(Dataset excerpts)
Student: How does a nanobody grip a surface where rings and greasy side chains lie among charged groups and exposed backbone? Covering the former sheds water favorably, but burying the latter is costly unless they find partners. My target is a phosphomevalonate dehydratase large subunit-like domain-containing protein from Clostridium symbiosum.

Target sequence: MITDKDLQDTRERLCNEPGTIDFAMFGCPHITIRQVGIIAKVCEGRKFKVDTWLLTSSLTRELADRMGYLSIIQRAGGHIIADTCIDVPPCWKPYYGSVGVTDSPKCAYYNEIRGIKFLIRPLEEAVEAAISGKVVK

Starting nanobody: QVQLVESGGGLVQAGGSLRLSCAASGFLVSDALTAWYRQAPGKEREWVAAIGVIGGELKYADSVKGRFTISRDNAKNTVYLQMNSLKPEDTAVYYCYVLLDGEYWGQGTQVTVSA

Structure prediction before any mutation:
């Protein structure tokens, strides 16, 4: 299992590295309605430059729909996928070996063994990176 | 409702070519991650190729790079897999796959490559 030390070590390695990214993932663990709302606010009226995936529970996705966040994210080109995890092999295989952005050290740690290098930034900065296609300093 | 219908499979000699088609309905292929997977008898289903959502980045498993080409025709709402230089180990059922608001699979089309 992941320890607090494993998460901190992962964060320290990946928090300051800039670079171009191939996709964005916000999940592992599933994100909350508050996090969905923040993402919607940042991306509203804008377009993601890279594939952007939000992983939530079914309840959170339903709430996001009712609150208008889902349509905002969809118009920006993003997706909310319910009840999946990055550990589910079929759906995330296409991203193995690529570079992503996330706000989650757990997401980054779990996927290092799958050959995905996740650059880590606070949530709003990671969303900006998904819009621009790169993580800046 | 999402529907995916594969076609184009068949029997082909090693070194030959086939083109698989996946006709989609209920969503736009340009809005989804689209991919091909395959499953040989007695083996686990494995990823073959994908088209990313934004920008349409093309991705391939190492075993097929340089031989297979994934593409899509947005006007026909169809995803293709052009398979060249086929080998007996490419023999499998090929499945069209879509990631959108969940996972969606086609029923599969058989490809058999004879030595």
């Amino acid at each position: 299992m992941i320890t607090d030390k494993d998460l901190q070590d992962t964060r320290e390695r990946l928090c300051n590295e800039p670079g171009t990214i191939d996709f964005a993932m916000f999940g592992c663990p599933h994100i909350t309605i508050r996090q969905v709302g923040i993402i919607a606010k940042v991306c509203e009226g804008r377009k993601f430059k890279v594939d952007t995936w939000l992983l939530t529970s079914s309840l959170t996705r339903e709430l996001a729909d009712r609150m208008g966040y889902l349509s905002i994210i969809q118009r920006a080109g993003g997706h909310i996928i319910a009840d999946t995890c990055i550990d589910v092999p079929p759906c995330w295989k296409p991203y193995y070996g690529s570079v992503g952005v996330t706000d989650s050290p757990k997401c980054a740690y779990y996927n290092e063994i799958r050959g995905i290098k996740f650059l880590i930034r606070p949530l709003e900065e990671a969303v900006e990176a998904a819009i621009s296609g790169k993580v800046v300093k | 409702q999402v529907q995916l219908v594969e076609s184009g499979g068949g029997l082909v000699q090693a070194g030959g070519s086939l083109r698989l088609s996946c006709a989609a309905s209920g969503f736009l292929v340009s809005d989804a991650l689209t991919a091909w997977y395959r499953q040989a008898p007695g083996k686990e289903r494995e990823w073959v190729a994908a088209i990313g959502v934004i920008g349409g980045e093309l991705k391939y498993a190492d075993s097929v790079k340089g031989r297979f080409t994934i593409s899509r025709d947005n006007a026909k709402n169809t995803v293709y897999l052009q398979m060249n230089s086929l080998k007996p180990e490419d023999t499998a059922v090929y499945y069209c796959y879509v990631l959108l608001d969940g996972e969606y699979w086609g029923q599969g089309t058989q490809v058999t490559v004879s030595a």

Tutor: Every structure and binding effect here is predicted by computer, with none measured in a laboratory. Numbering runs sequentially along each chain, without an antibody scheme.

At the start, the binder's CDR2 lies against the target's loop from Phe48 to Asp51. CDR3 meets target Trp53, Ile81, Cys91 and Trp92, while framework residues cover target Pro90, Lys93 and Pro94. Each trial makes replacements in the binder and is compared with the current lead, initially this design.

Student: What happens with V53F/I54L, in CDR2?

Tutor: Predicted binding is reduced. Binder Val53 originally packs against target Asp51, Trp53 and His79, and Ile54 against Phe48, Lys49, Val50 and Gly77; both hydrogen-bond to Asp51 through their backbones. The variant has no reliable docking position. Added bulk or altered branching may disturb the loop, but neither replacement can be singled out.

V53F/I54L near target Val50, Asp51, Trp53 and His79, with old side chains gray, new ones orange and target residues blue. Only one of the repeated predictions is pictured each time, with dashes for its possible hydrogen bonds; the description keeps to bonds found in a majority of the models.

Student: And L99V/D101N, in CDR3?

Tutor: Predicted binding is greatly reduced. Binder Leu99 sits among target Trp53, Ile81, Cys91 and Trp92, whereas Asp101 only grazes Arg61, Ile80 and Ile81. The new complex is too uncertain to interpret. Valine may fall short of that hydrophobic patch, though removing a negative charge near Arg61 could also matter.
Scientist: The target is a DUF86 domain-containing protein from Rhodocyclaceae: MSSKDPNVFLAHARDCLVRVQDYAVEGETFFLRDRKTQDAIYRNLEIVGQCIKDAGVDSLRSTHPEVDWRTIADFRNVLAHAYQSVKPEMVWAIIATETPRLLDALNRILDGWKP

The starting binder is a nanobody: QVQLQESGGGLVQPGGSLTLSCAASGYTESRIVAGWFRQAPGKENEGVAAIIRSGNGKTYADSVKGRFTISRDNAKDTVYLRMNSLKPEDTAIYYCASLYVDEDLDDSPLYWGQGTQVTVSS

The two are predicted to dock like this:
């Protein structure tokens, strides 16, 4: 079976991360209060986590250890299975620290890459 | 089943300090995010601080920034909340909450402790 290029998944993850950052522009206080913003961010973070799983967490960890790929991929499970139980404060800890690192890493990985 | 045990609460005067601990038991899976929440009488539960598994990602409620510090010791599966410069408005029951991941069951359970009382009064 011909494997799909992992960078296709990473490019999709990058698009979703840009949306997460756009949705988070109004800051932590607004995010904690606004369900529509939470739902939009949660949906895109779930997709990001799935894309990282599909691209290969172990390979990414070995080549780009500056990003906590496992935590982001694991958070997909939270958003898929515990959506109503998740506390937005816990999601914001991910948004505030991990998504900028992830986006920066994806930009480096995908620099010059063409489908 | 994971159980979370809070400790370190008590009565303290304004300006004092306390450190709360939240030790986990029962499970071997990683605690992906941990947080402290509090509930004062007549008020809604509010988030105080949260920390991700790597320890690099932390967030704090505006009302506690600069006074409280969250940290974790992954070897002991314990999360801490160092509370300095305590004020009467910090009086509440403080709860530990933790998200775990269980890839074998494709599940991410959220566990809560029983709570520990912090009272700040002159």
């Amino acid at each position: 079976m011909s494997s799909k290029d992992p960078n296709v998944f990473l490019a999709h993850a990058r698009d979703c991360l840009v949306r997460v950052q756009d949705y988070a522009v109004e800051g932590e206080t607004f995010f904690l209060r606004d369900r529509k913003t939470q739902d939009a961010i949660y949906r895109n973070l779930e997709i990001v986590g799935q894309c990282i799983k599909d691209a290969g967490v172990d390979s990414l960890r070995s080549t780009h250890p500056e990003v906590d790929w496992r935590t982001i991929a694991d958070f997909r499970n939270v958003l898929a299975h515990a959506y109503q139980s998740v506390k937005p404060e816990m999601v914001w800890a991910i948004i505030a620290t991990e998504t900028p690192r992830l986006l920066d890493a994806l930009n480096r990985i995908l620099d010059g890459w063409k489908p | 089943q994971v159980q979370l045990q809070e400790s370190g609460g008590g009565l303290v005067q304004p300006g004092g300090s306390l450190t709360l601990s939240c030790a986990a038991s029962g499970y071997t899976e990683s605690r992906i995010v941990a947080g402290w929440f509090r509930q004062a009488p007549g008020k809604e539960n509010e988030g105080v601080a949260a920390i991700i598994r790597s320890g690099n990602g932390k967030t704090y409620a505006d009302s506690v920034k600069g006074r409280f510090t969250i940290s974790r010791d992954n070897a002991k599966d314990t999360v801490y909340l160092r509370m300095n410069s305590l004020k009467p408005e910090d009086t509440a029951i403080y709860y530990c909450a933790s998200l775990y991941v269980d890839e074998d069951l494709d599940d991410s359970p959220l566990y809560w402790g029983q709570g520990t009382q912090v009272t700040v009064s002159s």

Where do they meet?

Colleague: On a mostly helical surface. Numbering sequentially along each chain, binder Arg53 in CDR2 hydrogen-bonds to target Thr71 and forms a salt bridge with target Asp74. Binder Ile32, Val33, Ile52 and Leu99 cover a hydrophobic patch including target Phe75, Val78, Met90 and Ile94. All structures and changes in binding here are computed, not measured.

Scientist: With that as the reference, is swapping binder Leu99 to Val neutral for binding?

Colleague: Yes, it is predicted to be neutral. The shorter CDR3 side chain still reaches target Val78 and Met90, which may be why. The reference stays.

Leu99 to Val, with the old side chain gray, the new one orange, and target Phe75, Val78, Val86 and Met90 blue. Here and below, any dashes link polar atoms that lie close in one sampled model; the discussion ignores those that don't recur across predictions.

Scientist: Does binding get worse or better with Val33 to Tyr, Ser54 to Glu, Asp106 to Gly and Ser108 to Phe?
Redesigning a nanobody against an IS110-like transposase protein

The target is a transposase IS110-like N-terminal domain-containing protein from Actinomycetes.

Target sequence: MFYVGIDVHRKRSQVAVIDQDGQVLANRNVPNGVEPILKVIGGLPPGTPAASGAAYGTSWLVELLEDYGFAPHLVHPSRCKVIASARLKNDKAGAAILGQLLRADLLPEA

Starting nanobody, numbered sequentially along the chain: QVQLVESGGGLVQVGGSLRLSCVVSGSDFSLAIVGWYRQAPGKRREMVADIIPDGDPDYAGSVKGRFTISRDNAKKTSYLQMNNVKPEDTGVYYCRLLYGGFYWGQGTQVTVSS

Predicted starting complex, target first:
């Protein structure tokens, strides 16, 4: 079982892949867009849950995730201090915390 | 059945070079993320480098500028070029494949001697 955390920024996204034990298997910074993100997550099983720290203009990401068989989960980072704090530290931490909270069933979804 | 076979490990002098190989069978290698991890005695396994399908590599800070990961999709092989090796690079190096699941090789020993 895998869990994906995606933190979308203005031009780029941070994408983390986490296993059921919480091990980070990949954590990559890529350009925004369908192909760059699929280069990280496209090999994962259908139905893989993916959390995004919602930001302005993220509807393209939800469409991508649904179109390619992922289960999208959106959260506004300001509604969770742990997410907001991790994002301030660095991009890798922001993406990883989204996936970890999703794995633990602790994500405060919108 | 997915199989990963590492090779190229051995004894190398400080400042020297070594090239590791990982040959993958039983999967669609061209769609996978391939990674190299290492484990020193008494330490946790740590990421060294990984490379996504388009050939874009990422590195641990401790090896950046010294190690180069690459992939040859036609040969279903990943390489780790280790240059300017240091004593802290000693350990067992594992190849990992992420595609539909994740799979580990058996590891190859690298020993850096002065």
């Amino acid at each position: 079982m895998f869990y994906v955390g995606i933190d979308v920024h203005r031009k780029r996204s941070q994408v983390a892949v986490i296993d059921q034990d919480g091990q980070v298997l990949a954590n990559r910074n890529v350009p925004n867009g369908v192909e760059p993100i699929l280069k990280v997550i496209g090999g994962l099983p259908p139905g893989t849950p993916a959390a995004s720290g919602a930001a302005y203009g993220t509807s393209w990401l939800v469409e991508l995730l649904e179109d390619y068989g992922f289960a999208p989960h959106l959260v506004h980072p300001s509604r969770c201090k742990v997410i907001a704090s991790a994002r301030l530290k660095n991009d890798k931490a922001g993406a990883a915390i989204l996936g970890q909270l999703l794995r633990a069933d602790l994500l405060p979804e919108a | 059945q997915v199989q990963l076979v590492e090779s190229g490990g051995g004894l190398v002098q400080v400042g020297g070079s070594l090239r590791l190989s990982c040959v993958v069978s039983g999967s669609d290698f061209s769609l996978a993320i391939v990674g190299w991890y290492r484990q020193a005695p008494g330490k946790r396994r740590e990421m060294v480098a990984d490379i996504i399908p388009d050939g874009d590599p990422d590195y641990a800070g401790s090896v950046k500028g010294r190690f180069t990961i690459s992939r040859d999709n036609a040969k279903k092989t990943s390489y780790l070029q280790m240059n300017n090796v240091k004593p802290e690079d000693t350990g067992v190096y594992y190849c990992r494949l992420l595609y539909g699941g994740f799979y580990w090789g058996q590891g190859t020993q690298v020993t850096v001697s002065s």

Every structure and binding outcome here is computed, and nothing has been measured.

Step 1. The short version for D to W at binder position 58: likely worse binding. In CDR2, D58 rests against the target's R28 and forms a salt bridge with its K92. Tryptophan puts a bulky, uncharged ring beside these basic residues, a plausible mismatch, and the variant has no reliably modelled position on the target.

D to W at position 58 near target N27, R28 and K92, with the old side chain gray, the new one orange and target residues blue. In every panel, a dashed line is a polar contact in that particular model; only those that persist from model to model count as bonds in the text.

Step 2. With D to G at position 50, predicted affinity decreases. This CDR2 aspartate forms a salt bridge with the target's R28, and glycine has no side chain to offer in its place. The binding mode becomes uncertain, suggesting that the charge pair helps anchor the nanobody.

▸ Task objective
The required answer is the run of lines above, starting at the line with "The starting binder" and ending at the line with "The two are", reproduced exactly with both ends.

▸ Response area
The starting binder is a nanobody: QVQLQESGGGLVQPGGSLTLSCAASGYTESRIVAGWFRQAPGKENEGVAAIIRSGNGKTYADSVKGRFTISRDNAKDTVYLRMNSLKPEDTAIYYCASLYVDEDLDDSPLYWGQGTQVTVSS

The two are predicted to dock like this:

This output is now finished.